Курсисток нужно было не только обучать. Иные болели, сходили с ума, многим не на что было жить в столице, но лишь некоторые получали стипендии от земств. 29 февраля 1876 года Комитет Общества для пособия лицам женского пола, обучающимся на курсах ученых акушерок при Медико-хирургической академии и на Педагогических курсах, избрал Бородина в свои члены и официально назначил казначеем. Длинное название Общества недаром настораживает. Во главе его стоял тайный советник Виктор Антонович Арцимович, бывший губернатор двух губерний, активный деятель реформ 1860-х годов, позднее — член Главной дирекции Русского музыкального общества.
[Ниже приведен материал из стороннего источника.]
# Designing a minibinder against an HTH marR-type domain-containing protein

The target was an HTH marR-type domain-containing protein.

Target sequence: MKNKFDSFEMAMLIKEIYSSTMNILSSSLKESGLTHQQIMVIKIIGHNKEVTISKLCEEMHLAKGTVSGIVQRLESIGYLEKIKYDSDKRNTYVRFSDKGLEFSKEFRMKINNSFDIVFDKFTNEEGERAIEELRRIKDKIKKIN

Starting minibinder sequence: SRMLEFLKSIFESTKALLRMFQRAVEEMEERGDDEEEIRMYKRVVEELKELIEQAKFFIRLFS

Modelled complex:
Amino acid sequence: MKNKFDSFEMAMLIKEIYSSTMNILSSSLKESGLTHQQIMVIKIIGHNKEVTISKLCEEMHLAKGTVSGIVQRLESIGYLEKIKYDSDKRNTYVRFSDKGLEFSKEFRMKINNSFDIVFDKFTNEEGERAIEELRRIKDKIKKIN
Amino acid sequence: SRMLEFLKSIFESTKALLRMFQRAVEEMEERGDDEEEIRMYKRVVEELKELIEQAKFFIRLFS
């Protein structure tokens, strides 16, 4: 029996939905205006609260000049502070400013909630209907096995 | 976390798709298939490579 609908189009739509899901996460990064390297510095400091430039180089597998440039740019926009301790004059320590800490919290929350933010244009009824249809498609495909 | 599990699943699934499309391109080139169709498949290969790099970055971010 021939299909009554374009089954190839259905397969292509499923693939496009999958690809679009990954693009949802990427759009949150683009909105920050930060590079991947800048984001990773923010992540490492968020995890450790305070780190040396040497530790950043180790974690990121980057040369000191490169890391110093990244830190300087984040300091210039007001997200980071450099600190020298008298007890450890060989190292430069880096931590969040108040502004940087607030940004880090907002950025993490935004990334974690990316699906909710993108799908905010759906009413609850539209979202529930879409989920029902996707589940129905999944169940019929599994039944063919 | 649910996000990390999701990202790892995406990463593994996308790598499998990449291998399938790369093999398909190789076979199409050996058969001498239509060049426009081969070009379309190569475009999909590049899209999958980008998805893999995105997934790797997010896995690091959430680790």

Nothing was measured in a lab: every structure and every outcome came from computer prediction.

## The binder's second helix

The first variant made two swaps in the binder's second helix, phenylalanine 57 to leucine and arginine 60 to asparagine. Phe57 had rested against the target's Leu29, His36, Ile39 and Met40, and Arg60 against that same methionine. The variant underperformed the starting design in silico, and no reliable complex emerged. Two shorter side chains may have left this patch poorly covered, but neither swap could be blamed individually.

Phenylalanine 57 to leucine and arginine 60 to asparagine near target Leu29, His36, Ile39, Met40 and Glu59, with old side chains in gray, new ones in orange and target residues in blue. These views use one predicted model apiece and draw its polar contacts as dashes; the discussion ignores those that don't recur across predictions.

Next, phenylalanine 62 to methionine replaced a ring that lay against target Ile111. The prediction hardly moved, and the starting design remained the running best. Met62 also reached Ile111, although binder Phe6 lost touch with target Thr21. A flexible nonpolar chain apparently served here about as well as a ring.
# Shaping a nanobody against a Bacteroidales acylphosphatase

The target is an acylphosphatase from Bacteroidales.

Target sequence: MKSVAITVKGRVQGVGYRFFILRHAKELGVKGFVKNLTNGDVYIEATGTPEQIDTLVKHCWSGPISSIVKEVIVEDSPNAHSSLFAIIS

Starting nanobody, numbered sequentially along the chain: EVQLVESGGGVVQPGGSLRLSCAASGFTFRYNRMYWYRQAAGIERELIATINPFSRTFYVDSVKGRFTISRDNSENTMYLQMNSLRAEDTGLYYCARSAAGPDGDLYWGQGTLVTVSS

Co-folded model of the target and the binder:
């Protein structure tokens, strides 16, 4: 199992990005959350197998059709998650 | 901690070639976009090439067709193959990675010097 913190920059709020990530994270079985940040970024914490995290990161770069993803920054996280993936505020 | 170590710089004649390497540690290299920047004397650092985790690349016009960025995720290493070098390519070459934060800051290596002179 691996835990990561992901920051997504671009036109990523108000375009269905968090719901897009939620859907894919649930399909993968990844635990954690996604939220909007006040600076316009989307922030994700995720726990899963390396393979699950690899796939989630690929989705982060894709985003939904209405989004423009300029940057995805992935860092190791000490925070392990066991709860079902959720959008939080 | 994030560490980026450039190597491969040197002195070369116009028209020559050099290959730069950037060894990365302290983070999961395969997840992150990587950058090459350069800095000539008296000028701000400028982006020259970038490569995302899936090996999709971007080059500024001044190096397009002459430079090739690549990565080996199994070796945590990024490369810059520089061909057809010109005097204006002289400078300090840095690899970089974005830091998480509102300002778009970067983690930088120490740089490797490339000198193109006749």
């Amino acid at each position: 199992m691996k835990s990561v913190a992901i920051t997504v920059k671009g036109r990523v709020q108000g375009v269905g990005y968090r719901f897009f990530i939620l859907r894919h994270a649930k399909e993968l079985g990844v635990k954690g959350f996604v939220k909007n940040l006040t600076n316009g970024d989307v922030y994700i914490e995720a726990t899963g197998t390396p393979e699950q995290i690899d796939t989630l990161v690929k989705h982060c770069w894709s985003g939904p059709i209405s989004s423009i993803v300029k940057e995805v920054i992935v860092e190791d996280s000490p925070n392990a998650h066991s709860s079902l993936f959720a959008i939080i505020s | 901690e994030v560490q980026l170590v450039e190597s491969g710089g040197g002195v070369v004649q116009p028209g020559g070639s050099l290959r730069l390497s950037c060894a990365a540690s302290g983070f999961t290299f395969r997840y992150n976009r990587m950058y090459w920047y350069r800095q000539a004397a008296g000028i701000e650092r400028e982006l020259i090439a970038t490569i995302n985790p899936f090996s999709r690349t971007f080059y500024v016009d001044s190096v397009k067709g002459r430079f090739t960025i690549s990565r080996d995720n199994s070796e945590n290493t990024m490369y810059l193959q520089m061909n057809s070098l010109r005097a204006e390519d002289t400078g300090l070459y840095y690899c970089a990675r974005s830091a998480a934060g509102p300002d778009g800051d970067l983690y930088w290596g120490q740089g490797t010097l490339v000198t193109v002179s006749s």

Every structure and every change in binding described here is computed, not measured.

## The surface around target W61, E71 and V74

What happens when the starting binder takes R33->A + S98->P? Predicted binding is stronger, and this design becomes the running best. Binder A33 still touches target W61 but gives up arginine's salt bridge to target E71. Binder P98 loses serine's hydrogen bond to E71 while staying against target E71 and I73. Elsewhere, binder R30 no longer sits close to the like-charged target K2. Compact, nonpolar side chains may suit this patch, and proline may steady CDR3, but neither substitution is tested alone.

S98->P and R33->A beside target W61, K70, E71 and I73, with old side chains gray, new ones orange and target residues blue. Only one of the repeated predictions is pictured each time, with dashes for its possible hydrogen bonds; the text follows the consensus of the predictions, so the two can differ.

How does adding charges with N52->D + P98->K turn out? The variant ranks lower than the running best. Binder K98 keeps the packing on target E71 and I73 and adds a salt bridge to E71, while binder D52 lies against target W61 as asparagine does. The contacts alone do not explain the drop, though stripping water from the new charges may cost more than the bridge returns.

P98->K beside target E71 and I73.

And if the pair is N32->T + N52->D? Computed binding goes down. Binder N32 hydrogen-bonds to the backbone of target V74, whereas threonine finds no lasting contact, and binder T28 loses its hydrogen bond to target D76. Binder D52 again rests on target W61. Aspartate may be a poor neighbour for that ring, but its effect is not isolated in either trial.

Арцимович имел вкус к канцелярской службе. Плохо читаемым почерком дослужившегося до высоких чинов человека он писал Бородину одну записку за другой, приглашая на воскресные заседания, разнообразные общие, частные и предварительные совещания. Тайный советник знал порядок и умел сделать так, чтобы подчиненные — пусть и по линии добровольного общества — чувствовали себя в ежовых рукавицах. Александру Порфирьевичу следовало первым делом ознакомиться с уставом Общества и финансовым отчетом за 1875 год, а также (в качестве образца) с документами Литературного фонда. Требовалось учитывать поступавшие суммы, направлять установленные доли в действительный либо в нейтрализованный капитал, ежемесячно публиковать отчет о положении Общества… Благотворительность обернулась еще одной «службой».